_PROBLEM TO WORK ON:_ Look for the line containing "Modeller: This scores" and the line containing "Researcher: Glu5 now" in the entries below. Copy those two and all lines between them exactly, leaving out pictures.

[Collection entries]

..........

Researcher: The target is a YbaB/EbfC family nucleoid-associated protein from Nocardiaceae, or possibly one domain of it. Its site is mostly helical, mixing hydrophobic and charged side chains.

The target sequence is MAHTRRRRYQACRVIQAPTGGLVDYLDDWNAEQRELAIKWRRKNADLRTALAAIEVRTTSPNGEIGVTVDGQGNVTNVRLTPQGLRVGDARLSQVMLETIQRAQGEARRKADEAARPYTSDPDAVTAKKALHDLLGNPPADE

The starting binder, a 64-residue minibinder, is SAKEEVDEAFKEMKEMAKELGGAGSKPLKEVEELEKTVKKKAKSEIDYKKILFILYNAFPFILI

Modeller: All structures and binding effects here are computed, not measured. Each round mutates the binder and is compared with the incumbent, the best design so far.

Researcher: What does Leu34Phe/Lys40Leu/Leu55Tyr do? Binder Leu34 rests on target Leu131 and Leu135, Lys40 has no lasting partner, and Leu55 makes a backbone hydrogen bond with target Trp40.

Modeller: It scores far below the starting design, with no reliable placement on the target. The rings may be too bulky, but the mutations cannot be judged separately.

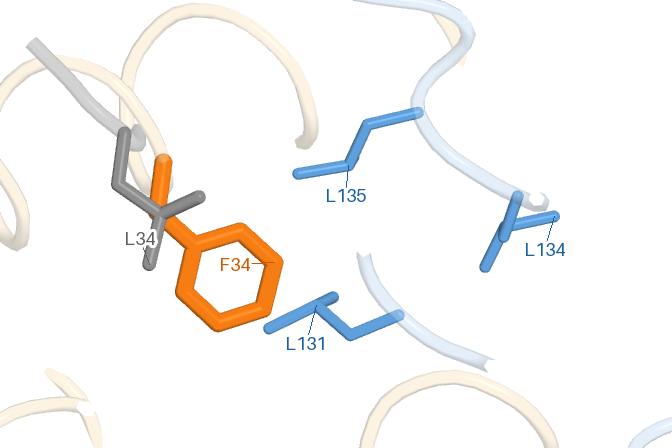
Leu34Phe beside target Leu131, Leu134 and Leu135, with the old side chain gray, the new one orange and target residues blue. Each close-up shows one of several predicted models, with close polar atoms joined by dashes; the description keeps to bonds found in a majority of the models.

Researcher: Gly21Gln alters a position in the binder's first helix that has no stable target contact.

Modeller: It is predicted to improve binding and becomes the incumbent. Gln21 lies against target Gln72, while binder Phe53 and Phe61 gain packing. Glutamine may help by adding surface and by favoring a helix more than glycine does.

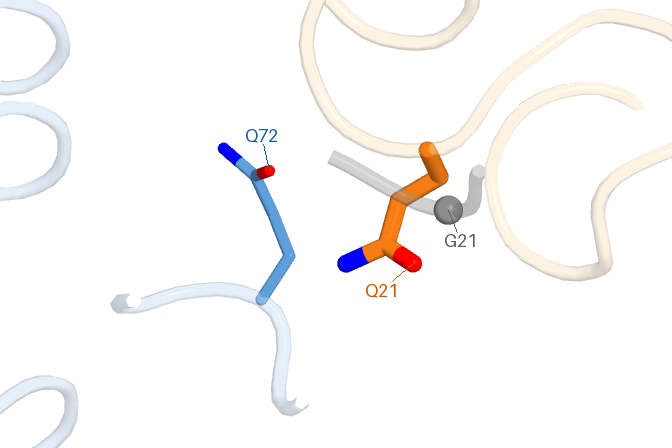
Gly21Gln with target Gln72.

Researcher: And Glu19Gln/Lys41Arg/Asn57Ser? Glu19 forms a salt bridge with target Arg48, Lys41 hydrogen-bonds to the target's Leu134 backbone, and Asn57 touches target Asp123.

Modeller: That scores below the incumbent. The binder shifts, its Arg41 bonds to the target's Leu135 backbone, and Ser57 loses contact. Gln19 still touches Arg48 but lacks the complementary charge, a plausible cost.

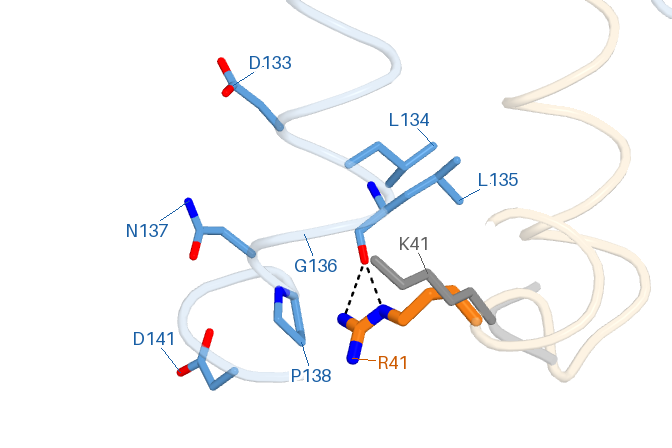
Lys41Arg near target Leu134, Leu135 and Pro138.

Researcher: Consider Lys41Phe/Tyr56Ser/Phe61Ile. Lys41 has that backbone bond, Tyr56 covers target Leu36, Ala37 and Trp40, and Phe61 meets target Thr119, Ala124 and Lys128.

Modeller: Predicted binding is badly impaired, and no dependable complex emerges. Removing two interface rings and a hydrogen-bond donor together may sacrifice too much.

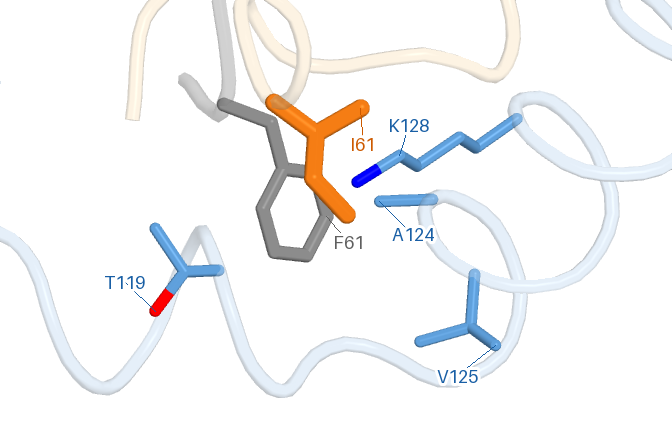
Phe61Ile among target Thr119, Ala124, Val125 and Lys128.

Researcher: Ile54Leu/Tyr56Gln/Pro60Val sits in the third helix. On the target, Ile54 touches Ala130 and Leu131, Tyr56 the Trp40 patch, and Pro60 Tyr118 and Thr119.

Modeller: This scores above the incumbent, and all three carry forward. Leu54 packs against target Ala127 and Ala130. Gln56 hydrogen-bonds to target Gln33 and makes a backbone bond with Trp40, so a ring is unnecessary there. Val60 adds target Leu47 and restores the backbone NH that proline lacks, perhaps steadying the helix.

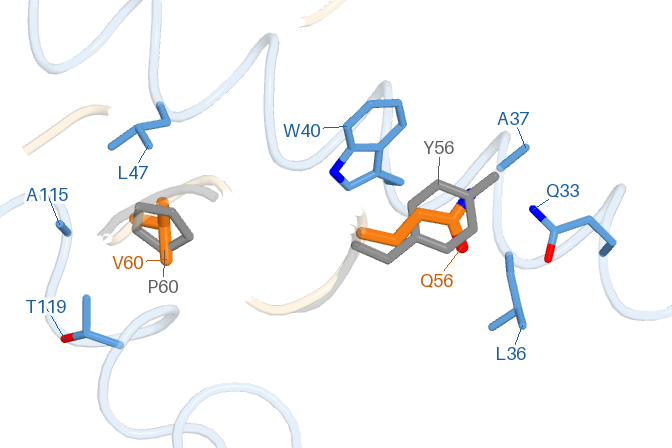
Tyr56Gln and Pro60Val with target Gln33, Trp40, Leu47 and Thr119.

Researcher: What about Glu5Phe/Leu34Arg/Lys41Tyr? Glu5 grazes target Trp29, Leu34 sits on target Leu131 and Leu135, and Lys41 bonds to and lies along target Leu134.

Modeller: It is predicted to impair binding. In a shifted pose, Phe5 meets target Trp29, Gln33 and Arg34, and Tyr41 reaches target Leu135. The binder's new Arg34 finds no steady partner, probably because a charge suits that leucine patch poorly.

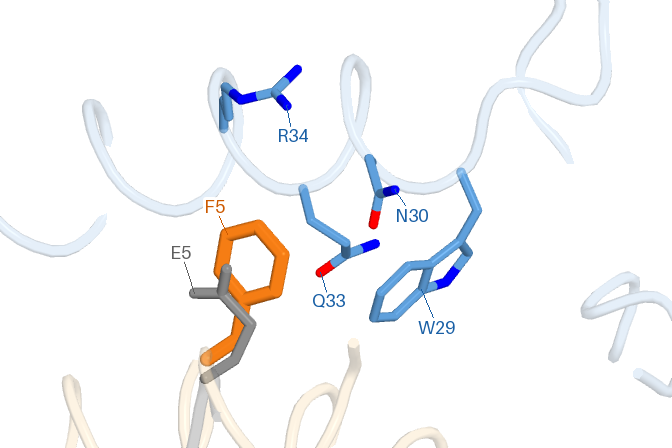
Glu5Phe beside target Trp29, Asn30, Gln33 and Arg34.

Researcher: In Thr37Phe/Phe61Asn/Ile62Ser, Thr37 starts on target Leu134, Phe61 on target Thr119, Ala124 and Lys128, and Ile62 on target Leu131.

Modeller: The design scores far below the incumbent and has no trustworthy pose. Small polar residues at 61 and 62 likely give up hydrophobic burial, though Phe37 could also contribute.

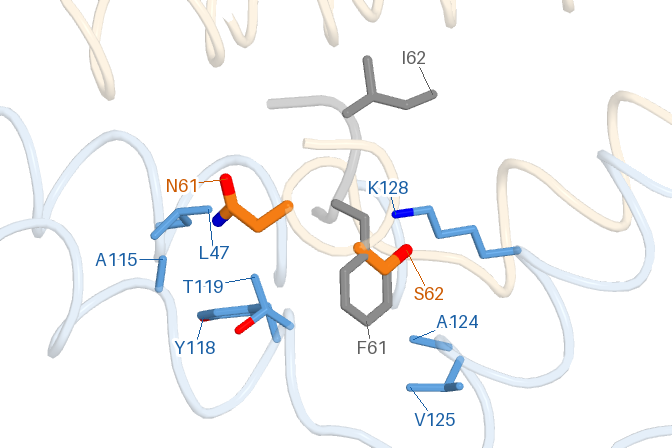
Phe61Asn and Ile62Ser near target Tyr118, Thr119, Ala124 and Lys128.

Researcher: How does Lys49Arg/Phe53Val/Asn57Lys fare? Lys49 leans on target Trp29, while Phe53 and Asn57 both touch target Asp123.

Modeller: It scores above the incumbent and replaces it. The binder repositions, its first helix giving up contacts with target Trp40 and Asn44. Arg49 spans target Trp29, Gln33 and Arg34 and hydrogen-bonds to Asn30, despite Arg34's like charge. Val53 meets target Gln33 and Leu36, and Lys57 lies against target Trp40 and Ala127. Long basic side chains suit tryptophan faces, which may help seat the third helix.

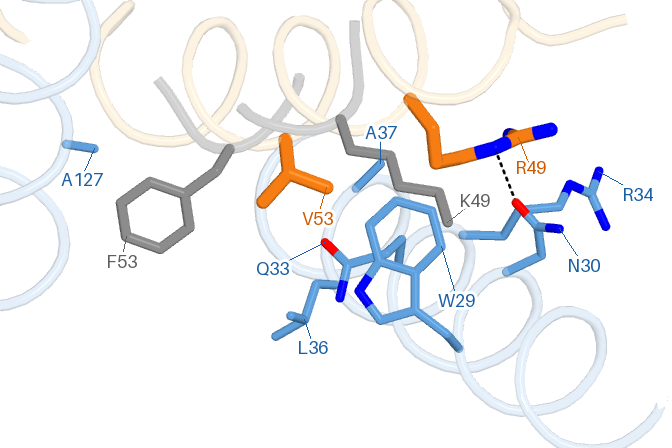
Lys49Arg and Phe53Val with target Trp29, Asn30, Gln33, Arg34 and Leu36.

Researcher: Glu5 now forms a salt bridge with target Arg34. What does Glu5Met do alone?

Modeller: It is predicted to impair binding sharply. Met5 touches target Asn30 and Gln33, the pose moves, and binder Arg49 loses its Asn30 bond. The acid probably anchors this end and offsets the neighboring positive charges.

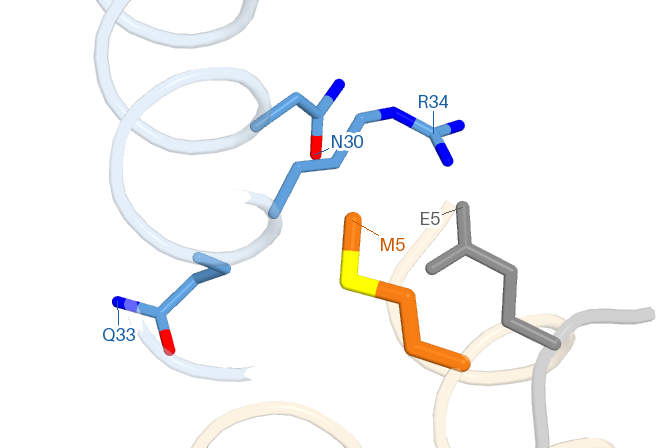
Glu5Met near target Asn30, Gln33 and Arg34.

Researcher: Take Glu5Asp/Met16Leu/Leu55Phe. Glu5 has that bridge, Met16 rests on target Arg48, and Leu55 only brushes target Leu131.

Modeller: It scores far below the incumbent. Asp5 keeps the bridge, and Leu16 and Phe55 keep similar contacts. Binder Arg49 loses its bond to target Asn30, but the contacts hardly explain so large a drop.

..........

_SOLUTION TO THIS EXERCISE:_
Modeller: This scores above the incumbent, and all three carry forward. Leu54 packs against target Ala127 and Ala130. Gln56 hydrogen-bonds to target Gln33 and makes a backbone bond with Trp40, so a ring is unnecessary there. Val60 adds target Leu47 and restores the backbone NH that proline lacks, perhaps steadying the helix.

Tyr56Gln and Pro60Val with target Gln33, Trp40, Leu47 and Thr119.

Researcher: What about Glu5Phe/Leu34Arg/Lys41Tyr? Glu5 grazes target Trp29, Leu34 sits on target Leu131 and Leu135, and Lys41 bonds to and lies along target Leu134.

Modeller: It is predicted to impair binding. In a shifted pose, Phe5 meets target Trp29, Gln33 and Arg34, and Tyr41 reaches target Leu135. The binder's new Arg34 finds no steady partner, probably because a charge suits that leucine patch poorly.

Glu5Phe beside target Trp29, Asn30, Gln33 and Arg34.

Researcher: In Thr37Phe/Phe61Asn/Ile62Ser, Thr37 starts on target Leu134, Phe61 on target Thr119, Ala124 and Lys128, and Ile62 on target Leu131.

Modeller: The design scores far below the incumbent and has no trustworthy pose. Small polar residues at 61 and 62 likely give up hydrophobic burial, though Phe37 could also contribute.

Phe61Asn and Ile62Ser near target Tyr118, Thr119, Ala124 and Lys128.

Researcher: How does Lys49Arg/Phe53Val/Asn57Lys fare? Lys49 leans on target Trp29, while Phe53 and Asn57 both touch target Asp123.

Modeller: It scores above the incumbent and replaces it. The binder repositions, its first helix giving up contacts with target Trp40 and Asn44. Arg49 spans target Trp29, Gln33 and Arg34 and hydrogen-bonds to Asn30, despite Arg34's like charge. Val53 meets target Gln33 and Leu36, and Lys57 lies against target Trp40 and Ala127. Long basic side chains suit tryptophan faces, which may help seat the third helix.

Lys49Arg and Phe53Val with target Trp29, Asn30, Gln33, Arg34 and Leu36.

Researcher: Glu5 now forms a salt bridge with target Arg34. What does Glu5Met do alone?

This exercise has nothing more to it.